FTC Focusing on Service Providers and Stricter Orders in Latest Data Security Case
The Federal Trade Commission’s (FTC) latest data security settlement—with a company called LightYear Dealer Technologies—is notable on a few fronts in what it signals about the agency’s direction on data security cases. First, the agency targeted a third party that dealt with consumer data but did not have a direct relationship with consumers, suggesting that it will continue to scrutinize similar kinds of companies. Second, it used a legal theory that potentially signals a more expansive view of the agency’s Gramm-Leach-Bliley authority, to reach companies in the tech space. And third, the agency continued to add specific requirements to its data security orders, including by establishing stricter compliance and reporting requirements.
The facts of the case are similar in many ways to those in other FTC data security actions. The agency alleged that the company’s software collected sensitive consumer financial, payroll, and other data, that the company did not have certain “reasonable” security measures in place, and that hackers exploited the vulnerabilities to obtain the consumer data. Among other things, the FTC alleged that the company stored personal information in clear text, didn’t use “readily available” security measures to monitor attempts to transfer sensitive information, and didn’t put certain kinds of access controls in place.
But the case is notable in other ways. First, the defendant did not have a direct relationship with the consumers whose information was hacked. Instead, the company provided software and services to auto dealers to use to manage their own consumer information. The company also enabled the dealers to back up consumer information onto the company’s network – and that backup network was hacked. Without a direct nexus between the consumer and the defendant, the FTC did not pursue a deception theory, which it often uses in data security cases to argue that a defendant is liable because it made certain representations about securing data to consumers and failed to honor them. Instead, the FTC relied on the theory that the company had committed an “unfair” practice under the FTC Act – a more difficult theory to prove and one that doesn’t depend on making representations to consumers. In this case the FTC is making clear that even companies that don’t directly deal with consumers can face liability for security breaches.
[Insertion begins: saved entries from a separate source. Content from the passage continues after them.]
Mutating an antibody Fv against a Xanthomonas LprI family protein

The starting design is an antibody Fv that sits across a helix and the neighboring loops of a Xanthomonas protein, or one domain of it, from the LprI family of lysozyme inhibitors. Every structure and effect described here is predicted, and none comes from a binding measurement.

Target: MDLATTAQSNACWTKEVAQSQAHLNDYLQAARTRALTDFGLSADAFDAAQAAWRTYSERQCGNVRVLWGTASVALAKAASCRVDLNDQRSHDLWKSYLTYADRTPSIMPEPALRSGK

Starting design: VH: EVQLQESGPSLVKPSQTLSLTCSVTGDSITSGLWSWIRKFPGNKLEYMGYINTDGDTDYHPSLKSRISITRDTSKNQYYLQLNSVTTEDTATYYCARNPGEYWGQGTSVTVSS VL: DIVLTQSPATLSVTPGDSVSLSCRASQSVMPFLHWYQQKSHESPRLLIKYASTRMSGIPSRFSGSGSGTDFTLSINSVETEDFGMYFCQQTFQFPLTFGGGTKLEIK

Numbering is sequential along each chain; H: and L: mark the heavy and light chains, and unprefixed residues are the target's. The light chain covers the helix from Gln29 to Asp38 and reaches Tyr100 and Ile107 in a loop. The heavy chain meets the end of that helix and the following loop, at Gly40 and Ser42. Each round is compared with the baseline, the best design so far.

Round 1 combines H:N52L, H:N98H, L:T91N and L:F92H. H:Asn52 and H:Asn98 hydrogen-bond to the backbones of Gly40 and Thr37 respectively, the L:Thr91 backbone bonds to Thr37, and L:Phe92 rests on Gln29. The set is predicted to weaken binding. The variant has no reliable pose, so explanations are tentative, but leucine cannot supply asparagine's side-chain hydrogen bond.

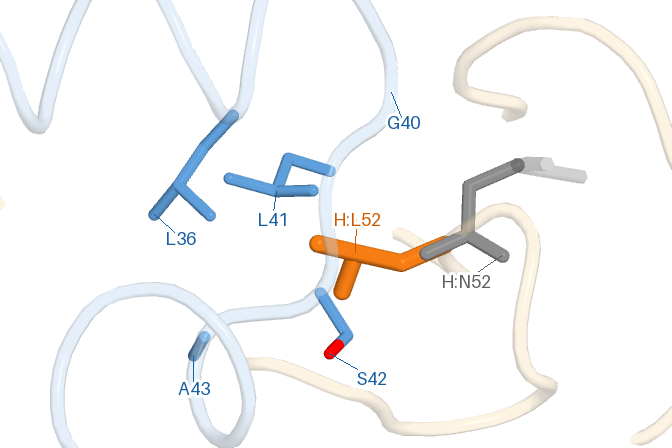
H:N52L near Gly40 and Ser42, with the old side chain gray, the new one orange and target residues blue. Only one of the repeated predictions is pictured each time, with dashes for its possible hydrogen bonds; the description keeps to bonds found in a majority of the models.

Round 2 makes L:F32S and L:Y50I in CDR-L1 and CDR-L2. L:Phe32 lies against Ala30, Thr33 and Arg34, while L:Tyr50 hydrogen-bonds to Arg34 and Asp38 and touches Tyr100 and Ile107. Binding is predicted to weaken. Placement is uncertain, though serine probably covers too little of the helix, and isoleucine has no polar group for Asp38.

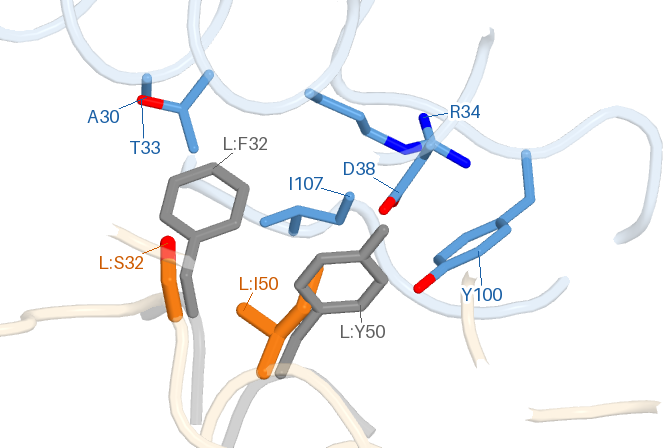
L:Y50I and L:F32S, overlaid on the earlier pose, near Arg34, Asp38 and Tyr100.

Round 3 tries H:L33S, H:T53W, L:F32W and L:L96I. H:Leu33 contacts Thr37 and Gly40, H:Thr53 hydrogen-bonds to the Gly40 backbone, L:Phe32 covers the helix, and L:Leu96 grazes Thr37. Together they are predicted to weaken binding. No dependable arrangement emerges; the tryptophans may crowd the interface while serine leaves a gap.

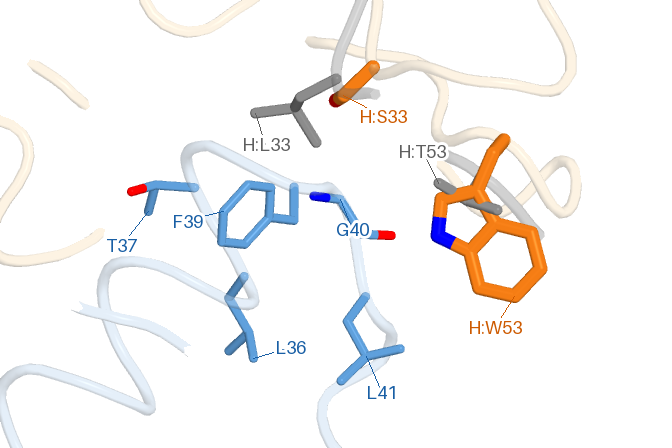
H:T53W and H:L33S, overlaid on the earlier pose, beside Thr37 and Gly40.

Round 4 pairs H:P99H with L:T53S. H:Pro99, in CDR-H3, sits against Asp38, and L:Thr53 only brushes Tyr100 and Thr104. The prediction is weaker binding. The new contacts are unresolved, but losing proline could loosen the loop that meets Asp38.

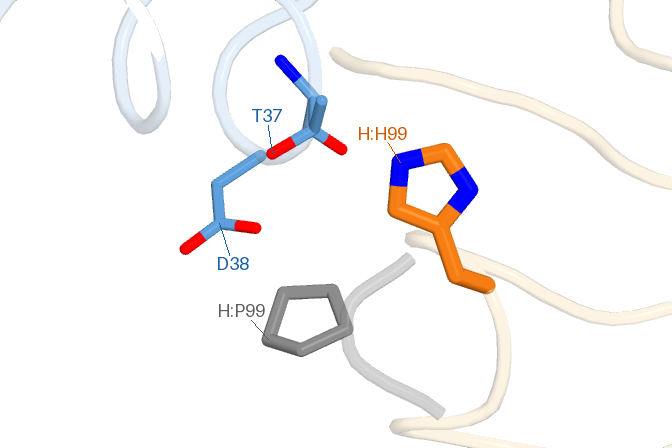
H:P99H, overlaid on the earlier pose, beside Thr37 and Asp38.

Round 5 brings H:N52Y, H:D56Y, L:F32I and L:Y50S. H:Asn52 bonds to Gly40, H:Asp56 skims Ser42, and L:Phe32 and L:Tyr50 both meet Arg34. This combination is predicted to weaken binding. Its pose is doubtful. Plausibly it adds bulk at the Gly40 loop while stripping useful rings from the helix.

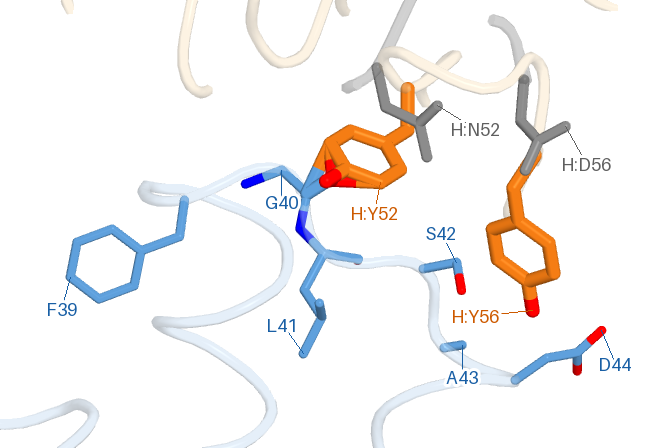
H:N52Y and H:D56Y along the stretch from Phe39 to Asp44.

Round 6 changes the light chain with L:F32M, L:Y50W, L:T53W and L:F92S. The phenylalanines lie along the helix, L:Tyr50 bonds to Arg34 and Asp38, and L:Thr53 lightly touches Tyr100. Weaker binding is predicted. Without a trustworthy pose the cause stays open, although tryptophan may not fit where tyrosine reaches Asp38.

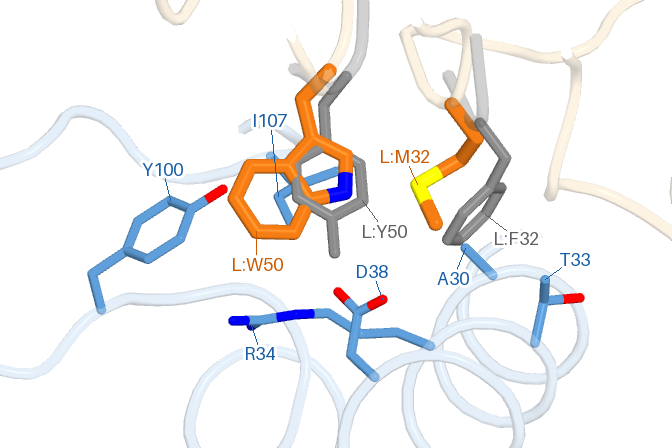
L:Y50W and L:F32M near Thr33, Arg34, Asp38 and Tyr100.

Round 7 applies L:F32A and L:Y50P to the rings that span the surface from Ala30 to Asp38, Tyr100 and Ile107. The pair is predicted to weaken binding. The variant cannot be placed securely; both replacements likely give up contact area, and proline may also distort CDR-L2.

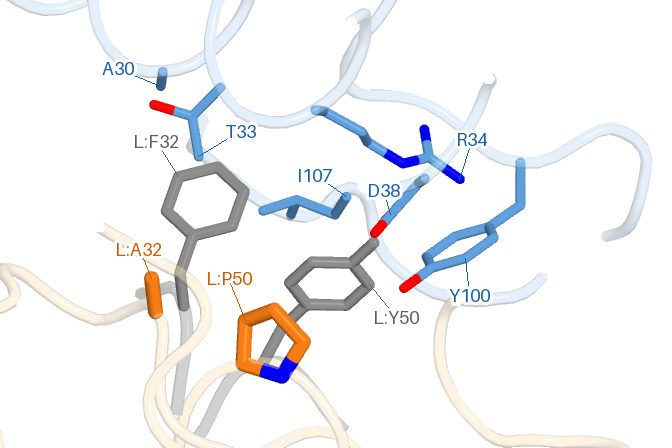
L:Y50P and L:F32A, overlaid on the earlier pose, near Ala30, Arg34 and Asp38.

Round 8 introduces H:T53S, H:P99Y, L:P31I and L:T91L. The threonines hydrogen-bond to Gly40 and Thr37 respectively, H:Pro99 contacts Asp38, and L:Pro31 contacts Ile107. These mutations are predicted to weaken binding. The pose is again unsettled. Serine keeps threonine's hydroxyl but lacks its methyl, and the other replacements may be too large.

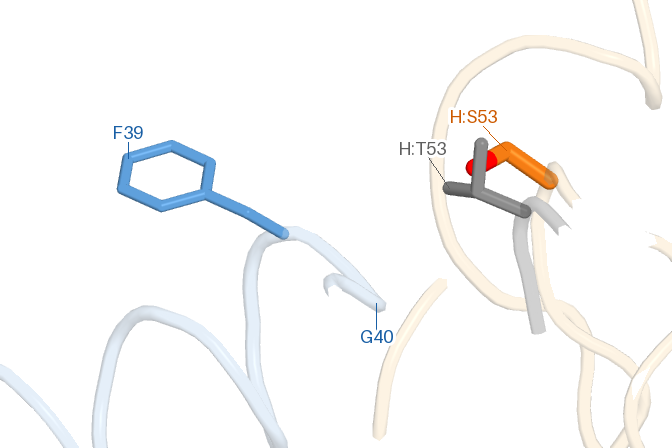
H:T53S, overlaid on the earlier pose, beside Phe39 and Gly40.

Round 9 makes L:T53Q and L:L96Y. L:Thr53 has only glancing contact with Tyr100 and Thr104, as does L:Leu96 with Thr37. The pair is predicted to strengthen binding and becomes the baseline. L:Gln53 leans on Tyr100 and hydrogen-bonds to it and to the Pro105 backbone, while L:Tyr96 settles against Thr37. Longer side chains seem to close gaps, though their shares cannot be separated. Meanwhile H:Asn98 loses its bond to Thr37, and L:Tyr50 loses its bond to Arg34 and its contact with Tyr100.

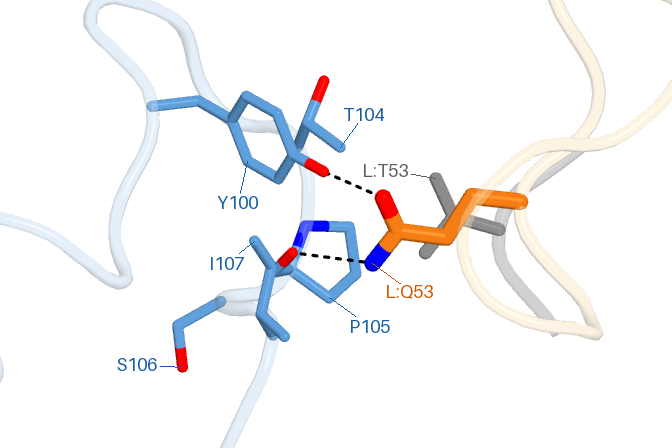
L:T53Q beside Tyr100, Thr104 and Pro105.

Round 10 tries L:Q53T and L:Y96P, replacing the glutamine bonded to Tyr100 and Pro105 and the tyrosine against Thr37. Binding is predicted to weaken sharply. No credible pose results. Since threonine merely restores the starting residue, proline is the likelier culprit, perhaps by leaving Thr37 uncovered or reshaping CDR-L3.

Second, the FTC asserted another theory of liability that it is not always applicable in data security cases: that the software and service provider is a covered “financial institution” for purposes of the Gramm-Leach-Bliley Act’s (GLB) Safeguards Rule, which requires covered entities to take certain steps to safeguard consumer data. While a software provider hardly seems to fit the plain meaning of a “financial institution,” the FTC relied on a regulatory provision that sweeps in entities that engage in “data processing” services involving financial, banking, and economic data; the agency pointed specifically to the fact that LightYear’s customers were “auto dealerships that extend credit to consumers.”
The agency has cited the data processing provision of GLB before, but its application in this case suggests that the FTC could potentially attempt to sweep in many companies – including software companies that provide data-driven services to financial clients – that may not otherwise consider themselves covered financial institutions. The FTC is currently proposing revisions to add requirements to the rule, suggesting that the Safeguards Rule could be a renewed tool for the FTC’s enforcement attempts in the data security area.
Finally, the order imposes more specific requirements on this company, a point that the Chairman specifically emphasized in announcing the case. Many of these requirements are likely a response to an Eleventh Circuit decision that found one of the Commission’s previous data security orders to be too vague. In particular, the order requires annual evaluations of the company’s information security program to be provided to the board of directors or governing body and requires a senior corporate manager to provide annual compliance certifications to the FTC. It also requires the company to provide third-party biennial assessments of its information security practices to the Commission. Following the issuance of similar orders in other recent data security cases, this likely points to a shift in FTC data security orders going forward.
As Congress debates whether to increase the FTC’s enforcement powers in privacy and data security matters, this latest case shows that the FTC is still using and potentially expanding the tools it already has.